=== Materials provided ===

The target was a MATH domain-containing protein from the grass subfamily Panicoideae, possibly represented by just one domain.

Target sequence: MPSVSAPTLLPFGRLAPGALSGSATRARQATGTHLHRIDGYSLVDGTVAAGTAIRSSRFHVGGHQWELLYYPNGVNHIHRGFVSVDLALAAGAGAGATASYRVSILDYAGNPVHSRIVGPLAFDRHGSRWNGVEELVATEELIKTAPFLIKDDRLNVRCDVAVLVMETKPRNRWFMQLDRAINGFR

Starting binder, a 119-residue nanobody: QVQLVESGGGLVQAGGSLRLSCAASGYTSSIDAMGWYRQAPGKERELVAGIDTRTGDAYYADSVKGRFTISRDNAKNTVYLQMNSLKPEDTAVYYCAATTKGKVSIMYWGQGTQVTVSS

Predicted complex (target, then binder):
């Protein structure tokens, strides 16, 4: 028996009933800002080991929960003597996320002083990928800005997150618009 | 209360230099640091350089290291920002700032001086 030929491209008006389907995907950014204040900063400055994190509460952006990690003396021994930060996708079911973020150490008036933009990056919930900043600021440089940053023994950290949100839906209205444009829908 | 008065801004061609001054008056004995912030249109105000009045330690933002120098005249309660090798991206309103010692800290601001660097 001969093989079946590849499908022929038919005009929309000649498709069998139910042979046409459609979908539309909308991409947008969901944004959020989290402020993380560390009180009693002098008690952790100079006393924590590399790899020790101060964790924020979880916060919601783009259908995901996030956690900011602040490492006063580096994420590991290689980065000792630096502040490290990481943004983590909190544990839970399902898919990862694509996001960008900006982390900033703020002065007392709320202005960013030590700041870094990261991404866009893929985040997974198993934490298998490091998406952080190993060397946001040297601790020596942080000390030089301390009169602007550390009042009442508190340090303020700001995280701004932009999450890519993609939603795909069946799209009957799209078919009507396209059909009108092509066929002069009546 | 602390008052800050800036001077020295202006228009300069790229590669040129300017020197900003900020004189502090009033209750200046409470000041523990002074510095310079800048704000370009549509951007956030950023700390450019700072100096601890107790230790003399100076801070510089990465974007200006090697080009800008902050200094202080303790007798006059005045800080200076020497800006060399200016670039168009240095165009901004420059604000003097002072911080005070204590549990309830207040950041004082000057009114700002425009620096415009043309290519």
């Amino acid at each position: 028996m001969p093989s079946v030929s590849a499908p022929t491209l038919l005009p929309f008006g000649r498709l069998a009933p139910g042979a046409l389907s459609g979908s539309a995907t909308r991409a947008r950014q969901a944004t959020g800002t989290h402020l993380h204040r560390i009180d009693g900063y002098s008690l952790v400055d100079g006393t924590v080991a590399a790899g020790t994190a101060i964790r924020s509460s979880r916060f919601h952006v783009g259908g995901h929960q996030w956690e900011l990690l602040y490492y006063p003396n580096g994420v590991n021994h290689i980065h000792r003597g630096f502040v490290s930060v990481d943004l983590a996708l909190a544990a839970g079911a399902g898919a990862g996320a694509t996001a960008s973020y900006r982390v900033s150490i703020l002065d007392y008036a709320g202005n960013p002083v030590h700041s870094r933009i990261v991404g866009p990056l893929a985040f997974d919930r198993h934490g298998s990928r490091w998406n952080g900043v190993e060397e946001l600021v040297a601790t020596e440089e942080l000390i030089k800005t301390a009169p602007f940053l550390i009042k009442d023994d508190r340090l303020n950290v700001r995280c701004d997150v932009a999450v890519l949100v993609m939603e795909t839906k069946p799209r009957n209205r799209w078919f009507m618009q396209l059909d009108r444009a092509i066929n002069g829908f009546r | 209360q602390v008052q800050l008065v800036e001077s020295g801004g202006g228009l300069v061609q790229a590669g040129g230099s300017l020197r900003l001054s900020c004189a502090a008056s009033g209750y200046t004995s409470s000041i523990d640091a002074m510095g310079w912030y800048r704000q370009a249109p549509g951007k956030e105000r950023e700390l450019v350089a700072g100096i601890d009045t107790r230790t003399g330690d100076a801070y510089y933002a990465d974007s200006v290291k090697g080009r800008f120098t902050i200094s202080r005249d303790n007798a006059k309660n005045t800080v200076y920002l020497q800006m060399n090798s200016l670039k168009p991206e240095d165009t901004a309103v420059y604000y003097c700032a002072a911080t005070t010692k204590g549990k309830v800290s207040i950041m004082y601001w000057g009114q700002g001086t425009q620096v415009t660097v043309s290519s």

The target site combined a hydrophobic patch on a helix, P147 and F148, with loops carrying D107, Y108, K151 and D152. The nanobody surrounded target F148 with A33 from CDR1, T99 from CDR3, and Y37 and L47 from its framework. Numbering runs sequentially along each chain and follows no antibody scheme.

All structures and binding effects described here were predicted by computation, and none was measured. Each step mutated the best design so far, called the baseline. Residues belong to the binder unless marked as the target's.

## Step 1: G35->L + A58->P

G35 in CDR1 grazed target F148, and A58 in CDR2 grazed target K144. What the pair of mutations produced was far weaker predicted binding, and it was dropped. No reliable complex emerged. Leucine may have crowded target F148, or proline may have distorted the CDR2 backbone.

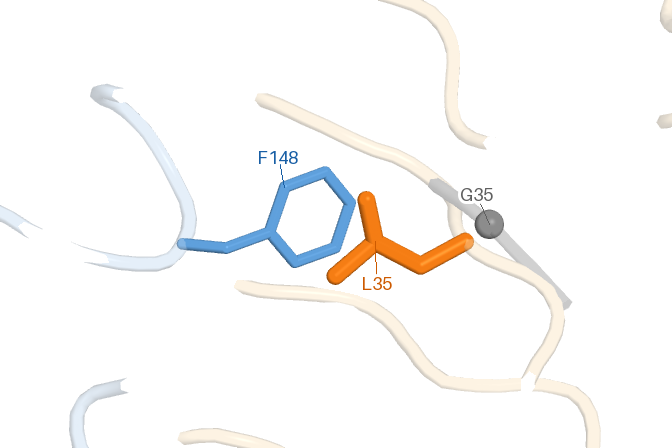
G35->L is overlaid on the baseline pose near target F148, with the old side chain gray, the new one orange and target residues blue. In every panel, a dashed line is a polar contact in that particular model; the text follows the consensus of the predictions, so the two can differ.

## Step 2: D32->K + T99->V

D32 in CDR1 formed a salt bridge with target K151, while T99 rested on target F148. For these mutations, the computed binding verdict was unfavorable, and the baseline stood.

===

Aim of the exercise:
Would you please reproduce every line from the one containing "## Step 2: D32->K + T99->V" through the final line of the listing, and only those lines?

The completed task:
## Step 2: D32->K + T99->V

D32 in CDR1 formed a salt bridge with target K151, while T99 rested on target F148. For these mutations, the computed binding verdict was unfavorable, and the baseline stood.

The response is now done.